Nowadays, how fast is CAN, is it a lot faster than UART or USB? Our target frequency would be around 500 - 1000 Hz for setting the desired position of each axis, all other endpoints are not that important. The current approach is to always transfer 3 packets, 2x the desired position and one optional packet, which cycles through all the ones we need.

We wanted to use ROS and MoveIT for inverse kinematics, but we didn’t see a direct way for doing it and so we thought it’s too hard and moved it back in our to-do list until it eventually fell off completely. How would we use ROS moveit to control 2 odrives simultaneously? If that’s straight-forward, it might even be a lot less pain than our current plan, because our current plan does not yet include any good way to do IK.

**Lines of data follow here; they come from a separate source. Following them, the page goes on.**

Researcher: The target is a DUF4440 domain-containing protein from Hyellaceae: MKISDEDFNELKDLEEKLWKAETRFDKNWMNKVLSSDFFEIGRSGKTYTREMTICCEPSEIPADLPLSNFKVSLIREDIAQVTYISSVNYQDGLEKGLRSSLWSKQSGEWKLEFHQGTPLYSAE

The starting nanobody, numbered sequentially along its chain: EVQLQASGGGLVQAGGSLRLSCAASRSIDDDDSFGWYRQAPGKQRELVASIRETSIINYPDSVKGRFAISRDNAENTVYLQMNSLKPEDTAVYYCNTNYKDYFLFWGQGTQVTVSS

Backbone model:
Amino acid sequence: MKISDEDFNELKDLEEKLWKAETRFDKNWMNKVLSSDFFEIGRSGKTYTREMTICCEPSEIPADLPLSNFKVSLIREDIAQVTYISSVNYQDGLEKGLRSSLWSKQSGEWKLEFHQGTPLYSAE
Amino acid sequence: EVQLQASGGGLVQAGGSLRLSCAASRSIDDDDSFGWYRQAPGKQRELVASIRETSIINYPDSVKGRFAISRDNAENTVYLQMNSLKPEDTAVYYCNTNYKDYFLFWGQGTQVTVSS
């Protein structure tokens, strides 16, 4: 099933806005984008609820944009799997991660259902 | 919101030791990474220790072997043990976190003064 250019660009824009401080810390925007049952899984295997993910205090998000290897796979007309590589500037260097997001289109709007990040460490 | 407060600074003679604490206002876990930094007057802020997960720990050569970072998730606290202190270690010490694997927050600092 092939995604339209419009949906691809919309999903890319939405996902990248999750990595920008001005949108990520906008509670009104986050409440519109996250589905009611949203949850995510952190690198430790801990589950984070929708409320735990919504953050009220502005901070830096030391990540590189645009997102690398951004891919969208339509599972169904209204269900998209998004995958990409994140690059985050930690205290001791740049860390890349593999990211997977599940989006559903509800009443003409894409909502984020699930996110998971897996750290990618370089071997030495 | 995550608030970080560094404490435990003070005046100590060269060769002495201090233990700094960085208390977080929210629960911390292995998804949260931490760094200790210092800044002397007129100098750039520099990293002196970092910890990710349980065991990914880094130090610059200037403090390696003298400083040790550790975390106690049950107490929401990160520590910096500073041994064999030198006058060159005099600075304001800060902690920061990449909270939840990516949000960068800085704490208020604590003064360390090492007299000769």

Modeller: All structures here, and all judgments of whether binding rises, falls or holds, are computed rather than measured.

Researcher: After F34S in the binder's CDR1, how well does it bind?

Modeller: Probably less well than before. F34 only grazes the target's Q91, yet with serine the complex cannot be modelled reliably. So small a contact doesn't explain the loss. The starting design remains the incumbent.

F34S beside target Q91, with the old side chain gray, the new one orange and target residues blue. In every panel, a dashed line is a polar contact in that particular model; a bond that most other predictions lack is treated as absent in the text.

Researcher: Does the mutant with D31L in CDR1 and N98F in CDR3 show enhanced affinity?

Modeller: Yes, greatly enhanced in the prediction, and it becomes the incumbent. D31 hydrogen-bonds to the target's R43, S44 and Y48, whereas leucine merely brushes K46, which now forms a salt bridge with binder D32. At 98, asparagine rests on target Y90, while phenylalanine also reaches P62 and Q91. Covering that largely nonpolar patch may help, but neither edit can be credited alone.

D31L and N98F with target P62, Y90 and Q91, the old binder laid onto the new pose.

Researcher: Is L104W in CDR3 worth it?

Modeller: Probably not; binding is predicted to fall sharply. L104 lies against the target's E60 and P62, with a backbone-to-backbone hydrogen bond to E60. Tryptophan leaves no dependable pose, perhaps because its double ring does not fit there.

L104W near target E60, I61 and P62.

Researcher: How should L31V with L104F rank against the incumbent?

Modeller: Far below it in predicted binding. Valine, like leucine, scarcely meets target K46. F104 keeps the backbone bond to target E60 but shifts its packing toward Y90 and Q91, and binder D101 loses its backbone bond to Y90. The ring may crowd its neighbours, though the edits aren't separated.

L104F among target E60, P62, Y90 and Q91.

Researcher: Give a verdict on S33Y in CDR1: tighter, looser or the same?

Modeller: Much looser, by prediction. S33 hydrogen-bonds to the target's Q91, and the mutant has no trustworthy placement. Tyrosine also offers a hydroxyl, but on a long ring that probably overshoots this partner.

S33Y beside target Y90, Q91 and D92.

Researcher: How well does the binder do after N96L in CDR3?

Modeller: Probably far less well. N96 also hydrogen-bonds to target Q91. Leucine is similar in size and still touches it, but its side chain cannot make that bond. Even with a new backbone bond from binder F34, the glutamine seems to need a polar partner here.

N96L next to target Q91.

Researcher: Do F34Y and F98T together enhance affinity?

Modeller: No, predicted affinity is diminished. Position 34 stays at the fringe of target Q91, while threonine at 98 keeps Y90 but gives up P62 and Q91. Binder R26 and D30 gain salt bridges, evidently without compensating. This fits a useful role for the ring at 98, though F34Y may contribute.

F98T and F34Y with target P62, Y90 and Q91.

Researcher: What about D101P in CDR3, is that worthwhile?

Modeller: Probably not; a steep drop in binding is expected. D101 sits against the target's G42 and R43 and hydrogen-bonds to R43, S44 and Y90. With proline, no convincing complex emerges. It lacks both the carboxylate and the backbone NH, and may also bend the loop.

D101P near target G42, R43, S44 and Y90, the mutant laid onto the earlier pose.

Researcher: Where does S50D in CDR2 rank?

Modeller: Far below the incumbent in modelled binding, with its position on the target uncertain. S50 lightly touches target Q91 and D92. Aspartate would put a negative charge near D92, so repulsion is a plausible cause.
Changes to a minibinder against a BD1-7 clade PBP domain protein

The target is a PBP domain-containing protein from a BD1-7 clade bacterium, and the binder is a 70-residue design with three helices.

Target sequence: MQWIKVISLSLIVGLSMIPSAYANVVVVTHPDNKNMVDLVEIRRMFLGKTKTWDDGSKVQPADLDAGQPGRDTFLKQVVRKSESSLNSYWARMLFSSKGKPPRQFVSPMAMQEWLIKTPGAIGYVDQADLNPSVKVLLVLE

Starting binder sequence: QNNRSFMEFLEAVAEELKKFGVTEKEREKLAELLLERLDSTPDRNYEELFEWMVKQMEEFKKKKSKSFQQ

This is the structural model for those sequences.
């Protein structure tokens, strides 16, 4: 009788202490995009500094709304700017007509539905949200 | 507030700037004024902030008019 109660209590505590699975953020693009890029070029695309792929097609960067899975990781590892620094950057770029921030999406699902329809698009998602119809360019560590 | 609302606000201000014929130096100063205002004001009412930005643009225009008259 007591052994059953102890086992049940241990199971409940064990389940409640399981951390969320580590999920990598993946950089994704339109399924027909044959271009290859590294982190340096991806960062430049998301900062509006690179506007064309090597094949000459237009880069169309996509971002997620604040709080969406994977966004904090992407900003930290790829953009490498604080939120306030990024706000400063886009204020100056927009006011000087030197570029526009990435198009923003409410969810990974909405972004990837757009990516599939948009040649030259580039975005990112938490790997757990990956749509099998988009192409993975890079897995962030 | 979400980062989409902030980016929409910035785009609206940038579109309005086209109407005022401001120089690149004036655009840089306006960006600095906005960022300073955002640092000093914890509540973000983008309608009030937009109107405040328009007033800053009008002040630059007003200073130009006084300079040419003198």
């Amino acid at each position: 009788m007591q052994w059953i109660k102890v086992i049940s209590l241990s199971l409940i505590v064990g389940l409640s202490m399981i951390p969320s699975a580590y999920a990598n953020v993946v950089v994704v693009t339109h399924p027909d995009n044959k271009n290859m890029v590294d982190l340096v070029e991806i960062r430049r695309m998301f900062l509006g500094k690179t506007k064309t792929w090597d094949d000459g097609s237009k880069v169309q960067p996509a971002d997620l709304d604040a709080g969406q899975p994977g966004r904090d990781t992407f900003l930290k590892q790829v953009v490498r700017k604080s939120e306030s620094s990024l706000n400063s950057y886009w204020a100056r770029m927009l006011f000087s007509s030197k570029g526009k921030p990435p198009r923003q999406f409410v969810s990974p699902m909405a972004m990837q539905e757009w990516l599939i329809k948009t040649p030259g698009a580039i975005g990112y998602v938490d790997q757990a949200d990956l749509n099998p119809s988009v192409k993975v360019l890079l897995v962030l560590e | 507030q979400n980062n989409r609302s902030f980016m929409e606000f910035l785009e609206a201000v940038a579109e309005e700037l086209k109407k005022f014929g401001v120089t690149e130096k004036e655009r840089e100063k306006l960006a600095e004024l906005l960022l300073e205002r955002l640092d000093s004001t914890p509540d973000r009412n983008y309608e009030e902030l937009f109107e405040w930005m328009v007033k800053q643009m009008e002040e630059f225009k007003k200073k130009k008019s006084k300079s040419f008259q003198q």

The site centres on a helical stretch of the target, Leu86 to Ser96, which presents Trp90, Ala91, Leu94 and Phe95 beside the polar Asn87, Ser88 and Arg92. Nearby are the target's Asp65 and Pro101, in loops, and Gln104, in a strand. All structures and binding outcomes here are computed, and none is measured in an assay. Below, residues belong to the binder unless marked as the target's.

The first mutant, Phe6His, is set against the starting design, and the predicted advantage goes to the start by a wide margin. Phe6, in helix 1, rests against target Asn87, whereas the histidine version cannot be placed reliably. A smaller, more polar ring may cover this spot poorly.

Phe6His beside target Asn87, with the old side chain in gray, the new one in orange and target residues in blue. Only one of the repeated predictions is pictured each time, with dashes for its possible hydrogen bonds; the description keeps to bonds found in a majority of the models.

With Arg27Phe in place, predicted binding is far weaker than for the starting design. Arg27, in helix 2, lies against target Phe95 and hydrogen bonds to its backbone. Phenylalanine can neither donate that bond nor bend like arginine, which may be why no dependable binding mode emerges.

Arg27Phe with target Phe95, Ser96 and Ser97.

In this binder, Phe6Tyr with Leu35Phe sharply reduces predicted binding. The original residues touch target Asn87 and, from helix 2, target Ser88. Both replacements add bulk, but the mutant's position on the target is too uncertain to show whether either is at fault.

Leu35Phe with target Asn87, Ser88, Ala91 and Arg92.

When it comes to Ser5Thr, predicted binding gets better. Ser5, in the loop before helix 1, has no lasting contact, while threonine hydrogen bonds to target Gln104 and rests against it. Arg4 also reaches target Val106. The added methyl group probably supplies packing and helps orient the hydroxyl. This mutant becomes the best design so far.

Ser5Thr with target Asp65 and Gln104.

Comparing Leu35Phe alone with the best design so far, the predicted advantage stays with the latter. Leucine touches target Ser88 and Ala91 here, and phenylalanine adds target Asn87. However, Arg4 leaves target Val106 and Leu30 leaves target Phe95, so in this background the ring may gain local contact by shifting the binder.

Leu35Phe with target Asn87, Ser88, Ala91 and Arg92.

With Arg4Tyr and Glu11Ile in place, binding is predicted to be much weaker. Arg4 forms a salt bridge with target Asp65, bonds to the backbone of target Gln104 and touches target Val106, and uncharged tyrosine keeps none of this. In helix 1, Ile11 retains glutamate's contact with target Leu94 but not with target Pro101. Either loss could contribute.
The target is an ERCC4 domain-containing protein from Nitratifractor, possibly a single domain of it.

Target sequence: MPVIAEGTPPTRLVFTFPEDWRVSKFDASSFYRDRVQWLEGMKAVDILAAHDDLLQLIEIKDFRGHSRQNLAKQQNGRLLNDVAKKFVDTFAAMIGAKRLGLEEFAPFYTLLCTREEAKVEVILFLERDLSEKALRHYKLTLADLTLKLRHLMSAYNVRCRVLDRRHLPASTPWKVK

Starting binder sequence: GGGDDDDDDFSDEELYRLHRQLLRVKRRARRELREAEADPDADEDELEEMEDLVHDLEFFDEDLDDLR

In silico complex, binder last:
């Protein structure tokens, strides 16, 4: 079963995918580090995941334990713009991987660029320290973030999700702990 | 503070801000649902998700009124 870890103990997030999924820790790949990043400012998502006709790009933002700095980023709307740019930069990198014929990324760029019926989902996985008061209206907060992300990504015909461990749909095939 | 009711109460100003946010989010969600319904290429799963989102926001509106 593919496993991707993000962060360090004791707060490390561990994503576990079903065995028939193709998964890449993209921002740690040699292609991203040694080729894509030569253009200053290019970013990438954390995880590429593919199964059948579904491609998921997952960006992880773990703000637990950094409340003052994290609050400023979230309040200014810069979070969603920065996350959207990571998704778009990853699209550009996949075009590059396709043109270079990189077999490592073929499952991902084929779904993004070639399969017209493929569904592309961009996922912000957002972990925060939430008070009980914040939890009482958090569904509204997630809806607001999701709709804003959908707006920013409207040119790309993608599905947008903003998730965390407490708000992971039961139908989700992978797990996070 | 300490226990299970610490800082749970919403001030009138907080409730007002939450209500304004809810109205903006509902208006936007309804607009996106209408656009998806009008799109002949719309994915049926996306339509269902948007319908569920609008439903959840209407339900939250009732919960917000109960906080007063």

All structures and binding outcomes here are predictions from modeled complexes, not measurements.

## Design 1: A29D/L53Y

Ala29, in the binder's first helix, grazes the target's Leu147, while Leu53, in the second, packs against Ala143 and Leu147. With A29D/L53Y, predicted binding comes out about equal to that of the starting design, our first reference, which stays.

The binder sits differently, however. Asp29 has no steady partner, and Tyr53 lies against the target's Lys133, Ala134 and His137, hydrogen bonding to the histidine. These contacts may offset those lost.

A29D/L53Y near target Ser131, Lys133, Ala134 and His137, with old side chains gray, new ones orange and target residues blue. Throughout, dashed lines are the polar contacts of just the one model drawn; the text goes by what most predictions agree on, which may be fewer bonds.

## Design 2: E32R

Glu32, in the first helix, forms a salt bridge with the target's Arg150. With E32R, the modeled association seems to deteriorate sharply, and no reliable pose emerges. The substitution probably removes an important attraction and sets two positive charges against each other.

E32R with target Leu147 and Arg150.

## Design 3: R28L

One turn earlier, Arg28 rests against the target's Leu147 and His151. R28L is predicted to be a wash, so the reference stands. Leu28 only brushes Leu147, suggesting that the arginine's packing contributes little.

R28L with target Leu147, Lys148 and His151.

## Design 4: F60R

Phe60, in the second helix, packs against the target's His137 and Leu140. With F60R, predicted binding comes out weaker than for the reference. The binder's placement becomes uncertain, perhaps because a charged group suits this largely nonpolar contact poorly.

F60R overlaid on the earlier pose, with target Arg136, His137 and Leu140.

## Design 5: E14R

Well, i think we need some help because we are kind of stuck with our configuration, which is probably not the best to begin with and many parts of it are still open. It’s our diploma thesis for school and it’s slowly coming to and end, so it should slowly start to work until the deadline.

If someone’s interested we might even share the project in its own thread. I do think it’s quite interesting, as this robotic arm looks very cool without enclosures, is pretty large and incredibly powerful.

CAN is fast enough to set positions (and/or torques) for a few axes at 1000Hz, yes, depending on number of axes.
Check it with the cangen and canbusload programs on Linux. Use cangen to generate packets of the specified size at the specified frequency, and use canbusload to monitor the bus load. You don’t even need a real CAN bus, you can use a vcan device and specify the bitrate to canbusload. PM me if that’s not clear.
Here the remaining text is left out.